“Butter and honey shall he eat that he may know to refuse the evil and choose the good.” (Isaiah 7:15). Just what is the butter and honey that enables one to do this? If it were a product that could be bought in a store we would all do as the merchant in the parable who was seeking goodly pearls. When he found the one pearl of great price, he sold all he had and went and bought it. This man was looking for a good thing. Surely the knowledge of howl to refuse the evil and choose the good would bed a tremendous asset on the race for eternal life.

Fortunately, the Bible does not give us symbols such as butter and honey with­out giving us clues to their meaning. Psalm 119:103 reads “How sweet are thy words unto my taste! yea, sweeter than honey to my mouth.” Ezekiel chapter 2:9 and 3:3 says “a roll of a book was therein,–Then I did eat it; and it was in my mouth as honey for sweet­ness.” Proverbs 24:13-14 tells all who would be sons of God, “My son, eat thou honey, because it is good; and the honeycomb which is sweet to thy taste; so shall the knowledge of wisdom he unto thy soul; when thou hast found it, then there shall be a reward, and thy expecta­tion shall not be cut off.” “Eating” the words and instructions of God can change us into entirely different people.

Psalm 81:16 says “with honey out of the rock should I have satisfied thee”. This thought may be from Deuteronomy 32:13-14. “And he made him to suck honey out of the rock and oil out of the flinty rock, butter of kine,.” Verse 4 of this Psalm tells us the Rock is God whose ways are perfect.
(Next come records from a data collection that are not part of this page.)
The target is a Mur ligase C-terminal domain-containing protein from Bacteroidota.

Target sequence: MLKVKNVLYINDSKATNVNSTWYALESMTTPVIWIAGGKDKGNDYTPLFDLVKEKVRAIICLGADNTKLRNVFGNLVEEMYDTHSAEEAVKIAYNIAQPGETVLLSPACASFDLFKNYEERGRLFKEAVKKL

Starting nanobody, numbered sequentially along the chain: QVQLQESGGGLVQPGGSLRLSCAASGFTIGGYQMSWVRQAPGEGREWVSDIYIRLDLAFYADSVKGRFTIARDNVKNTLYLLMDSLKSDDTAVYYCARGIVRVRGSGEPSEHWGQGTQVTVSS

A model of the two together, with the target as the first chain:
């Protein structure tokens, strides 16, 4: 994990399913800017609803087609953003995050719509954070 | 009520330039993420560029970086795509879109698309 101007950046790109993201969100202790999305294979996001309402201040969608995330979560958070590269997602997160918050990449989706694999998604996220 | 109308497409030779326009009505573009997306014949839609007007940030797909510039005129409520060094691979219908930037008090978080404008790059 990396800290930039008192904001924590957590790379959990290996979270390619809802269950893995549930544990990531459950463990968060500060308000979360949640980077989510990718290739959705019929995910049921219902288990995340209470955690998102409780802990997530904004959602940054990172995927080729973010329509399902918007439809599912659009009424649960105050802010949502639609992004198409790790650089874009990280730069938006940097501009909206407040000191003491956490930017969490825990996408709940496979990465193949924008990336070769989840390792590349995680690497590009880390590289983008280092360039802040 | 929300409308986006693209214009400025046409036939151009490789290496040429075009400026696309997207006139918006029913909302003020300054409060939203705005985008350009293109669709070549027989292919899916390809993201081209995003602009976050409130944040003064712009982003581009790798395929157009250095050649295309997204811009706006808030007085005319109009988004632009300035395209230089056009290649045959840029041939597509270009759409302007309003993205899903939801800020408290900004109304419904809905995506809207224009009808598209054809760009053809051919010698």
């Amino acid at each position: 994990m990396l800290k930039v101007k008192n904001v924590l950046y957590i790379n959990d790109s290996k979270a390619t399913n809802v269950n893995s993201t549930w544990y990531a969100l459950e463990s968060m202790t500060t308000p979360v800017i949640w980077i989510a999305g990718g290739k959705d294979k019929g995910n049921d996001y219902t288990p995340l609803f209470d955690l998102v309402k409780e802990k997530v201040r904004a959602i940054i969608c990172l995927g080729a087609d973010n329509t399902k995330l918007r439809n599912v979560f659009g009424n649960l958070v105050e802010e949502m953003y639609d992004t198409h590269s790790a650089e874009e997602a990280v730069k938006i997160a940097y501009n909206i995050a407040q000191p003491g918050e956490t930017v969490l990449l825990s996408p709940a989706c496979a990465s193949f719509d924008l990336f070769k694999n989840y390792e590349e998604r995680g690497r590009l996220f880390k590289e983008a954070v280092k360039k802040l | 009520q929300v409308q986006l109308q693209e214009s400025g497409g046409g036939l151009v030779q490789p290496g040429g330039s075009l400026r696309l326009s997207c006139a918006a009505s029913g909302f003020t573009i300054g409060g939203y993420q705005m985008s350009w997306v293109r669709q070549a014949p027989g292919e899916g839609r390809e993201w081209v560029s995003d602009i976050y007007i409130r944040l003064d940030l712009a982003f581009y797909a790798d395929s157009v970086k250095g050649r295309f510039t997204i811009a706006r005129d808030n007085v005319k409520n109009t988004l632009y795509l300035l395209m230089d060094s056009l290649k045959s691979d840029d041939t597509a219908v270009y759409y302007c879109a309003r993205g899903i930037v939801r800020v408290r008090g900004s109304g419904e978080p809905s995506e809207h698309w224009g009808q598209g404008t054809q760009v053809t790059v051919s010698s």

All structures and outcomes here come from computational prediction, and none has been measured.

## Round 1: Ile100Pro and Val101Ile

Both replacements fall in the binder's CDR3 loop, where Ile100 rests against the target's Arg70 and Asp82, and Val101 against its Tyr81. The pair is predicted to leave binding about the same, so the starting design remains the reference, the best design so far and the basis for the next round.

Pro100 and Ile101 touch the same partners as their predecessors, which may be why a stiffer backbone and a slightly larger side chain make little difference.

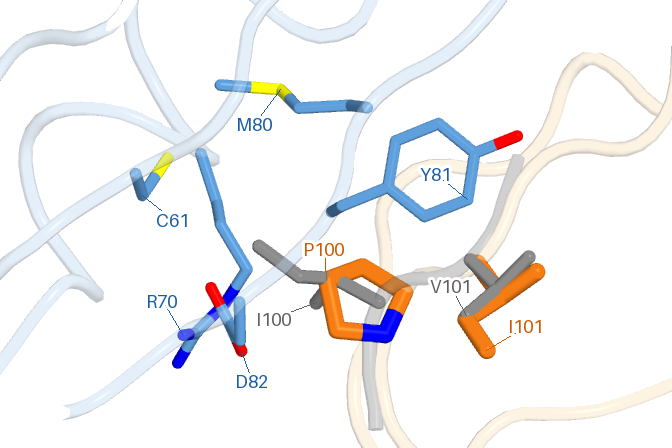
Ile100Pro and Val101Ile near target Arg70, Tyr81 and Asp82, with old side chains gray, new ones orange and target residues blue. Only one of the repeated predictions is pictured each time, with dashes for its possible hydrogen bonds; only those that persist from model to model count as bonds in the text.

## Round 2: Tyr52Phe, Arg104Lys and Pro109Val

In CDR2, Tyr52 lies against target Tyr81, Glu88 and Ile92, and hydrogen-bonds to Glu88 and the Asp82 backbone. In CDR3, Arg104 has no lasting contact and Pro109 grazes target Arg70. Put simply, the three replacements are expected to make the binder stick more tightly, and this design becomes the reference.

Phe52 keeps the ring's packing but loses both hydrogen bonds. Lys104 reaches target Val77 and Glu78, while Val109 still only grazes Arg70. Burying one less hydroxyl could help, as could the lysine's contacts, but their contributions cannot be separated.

Christ also is referred to as the Rock in 1 Corinthians 10:4. We must feed on the Rock, God and Christ whose words are as one, for they are as butter and honey, or knowledge and in­struction to us.

Job 29:6 gives a puzzling reference to butter until we consider it awhile. “When I washed my steps with butter and the rock poured me out rivers of oil.” This cannot be literal for anyone to w ash his steps with butter would he to invite a disastrous fall every time he used them. Psalm 55:21 tells us that the words of his mouth were smoother than butter. The picture given here is that of putting the words of God before our steps or path to make the way smooth, that we might walk with God as did Noah. Enoch and a host of others -righteously and blamelessly.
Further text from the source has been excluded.